▶ What the task requires
Pull out each line of the data that includes the word "backbone".

[Dataset items]
_____

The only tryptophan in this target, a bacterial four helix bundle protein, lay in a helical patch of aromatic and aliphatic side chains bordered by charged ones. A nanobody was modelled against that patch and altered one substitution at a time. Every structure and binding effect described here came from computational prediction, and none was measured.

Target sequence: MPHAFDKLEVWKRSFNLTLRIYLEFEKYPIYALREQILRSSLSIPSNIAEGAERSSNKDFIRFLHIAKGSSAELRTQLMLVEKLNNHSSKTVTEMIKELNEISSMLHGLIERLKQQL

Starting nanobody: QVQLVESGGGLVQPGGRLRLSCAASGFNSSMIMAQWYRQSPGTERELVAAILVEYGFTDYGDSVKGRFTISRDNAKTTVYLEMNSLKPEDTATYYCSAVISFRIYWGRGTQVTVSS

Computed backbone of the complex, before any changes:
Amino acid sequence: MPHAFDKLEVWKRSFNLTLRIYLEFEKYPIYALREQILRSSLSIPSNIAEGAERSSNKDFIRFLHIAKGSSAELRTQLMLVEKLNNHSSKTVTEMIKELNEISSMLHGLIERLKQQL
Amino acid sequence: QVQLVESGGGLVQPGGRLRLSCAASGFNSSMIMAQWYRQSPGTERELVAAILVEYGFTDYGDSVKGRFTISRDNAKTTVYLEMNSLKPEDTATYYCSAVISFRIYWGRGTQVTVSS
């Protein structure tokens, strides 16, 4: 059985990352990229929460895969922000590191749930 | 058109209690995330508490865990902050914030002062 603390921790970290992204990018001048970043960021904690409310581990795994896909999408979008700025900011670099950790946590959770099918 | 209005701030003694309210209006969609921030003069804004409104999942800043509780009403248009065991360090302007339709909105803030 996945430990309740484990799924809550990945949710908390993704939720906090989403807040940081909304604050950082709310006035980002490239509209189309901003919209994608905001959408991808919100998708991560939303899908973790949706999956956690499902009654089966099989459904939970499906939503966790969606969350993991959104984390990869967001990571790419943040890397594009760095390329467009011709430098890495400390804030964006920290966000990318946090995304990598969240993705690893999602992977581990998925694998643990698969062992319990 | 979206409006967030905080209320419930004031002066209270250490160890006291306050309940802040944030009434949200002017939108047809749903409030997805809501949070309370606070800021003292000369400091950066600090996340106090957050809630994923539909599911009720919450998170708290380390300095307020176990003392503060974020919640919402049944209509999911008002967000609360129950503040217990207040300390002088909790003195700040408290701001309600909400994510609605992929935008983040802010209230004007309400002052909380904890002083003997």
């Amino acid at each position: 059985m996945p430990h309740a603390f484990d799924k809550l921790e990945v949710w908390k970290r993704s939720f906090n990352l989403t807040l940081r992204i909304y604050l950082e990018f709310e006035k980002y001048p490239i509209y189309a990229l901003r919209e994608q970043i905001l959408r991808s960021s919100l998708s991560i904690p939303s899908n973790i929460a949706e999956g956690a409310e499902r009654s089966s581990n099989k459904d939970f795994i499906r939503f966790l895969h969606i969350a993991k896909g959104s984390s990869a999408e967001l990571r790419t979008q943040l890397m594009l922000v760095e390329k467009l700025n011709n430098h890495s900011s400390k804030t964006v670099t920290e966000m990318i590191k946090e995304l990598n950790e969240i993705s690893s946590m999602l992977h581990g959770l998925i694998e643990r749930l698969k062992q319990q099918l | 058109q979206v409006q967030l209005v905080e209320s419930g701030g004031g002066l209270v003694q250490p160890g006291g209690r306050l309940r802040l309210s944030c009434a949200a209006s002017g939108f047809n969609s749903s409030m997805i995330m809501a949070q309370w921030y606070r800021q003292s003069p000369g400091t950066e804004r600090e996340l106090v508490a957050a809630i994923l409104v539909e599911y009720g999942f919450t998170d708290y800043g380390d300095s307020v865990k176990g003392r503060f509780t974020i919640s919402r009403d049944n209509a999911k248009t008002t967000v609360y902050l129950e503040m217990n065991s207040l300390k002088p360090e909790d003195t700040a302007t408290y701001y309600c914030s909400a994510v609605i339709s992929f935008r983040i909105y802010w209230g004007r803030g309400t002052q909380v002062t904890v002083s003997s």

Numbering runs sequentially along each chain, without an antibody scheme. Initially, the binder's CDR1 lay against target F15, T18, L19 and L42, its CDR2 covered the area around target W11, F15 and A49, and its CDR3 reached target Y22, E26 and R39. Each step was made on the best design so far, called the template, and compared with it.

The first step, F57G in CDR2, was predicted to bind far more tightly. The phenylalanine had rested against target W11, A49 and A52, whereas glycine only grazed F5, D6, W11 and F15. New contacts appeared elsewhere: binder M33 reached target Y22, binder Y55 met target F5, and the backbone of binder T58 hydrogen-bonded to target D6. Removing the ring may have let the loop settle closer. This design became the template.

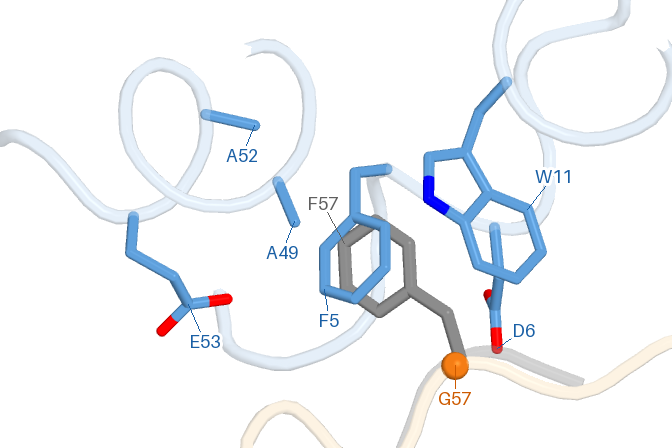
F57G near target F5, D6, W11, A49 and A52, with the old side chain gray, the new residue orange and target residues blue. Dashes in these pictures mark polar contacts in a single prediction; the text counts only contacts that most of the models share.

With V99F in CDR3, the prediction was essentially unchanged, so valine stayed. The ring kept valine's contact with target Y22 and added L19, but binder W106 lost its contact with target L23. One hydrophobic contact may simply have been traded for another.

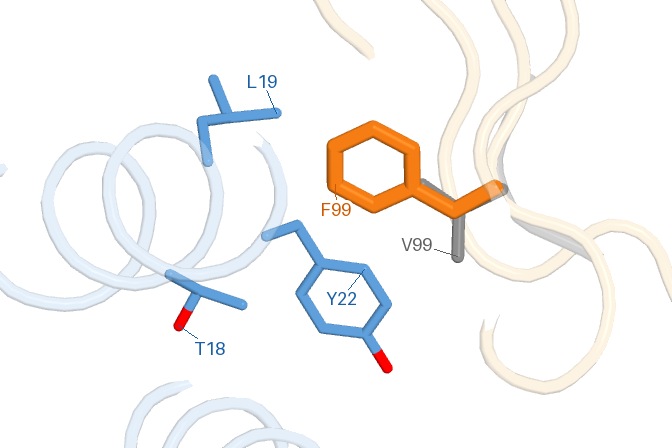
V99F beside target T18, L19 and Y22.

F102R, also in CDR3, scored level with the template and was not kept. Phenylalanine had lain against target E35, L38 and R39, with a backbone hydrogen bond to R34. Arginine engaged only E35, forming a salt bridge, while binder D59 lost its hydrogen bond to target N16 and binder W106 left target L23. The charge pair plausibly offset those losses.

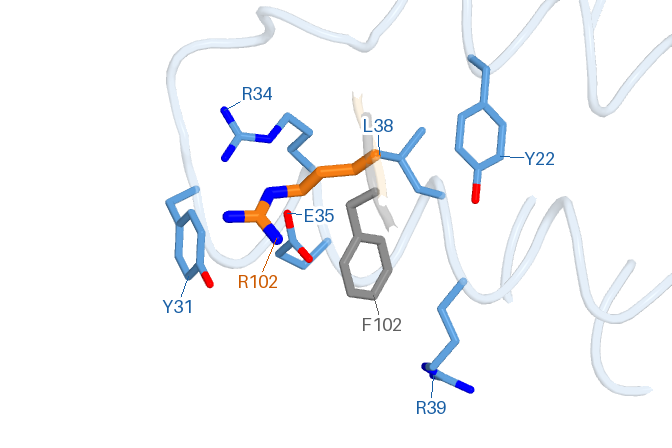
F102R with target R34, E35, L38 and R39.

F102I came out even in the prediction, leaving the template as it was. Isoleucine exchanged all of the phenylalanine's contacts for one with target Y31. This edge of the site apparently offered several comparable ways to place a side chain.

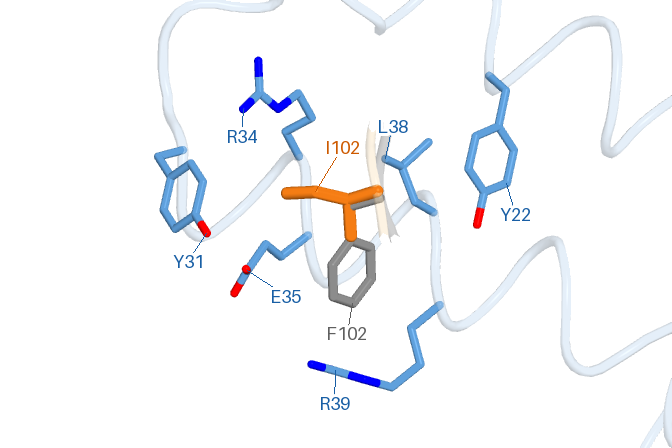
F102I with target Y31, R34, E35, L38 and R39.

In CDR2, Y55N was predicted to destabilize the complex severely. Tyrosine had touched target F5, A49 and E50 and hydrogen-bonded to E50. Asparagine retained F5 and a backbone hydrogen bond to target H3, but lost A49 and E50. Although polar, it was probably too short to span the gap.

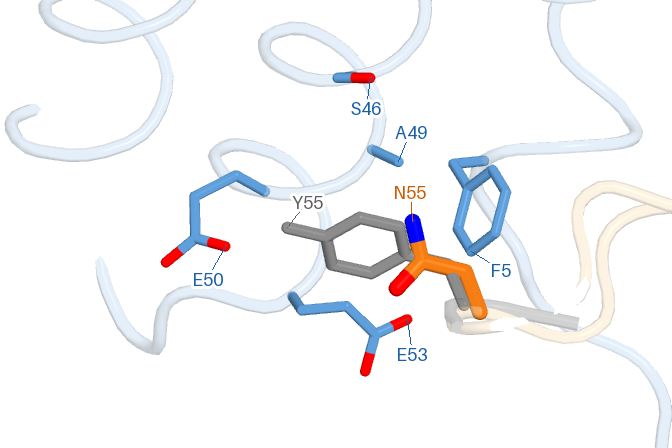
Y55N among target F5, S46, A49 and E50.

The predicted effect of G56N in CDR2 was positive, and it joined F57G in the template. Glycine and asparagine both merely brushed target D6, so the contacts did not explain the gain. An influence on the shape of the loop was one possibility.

_____

▶ Final answer
Computed backbone of the complex, before any changes:
The first step, F57G in CDR2, was predicted to bind far more tightly. The phenylalanine had rested against target W11, A49 and A52, whereas glycine only grazed F5, D6, W11 and F15. New contacts appeared elsewhere: binder M33 reached target Y22, binder Y55 met target F5, and the backbone of binder T58 hydrogen-bonded to target D6. Removing the ring may have let the loop settle closer. This design became the template.
F102R, also in CDR3, scored level with the template and was not kept. Phenylalanine had lain against target E35, L38 and R39, with a backbone hydrogen bond to R34. Arginine engaged only E35, forming a salt bridge, while binder D59 lost its hydrogen bond to target N16 and binder W106 left target L23. The charge pair plausibly offset those losses.
In CDR2, Y55N was predicted to destabilize the complex severely. Tyrosine had touched target F5, A49 and E50 and hydrogen-bonded to E50. Asparagine retained F5 and a backbone hydrogen bond to target H3, but lost A49 and E50. Although polar, it was probably too short to span the gap.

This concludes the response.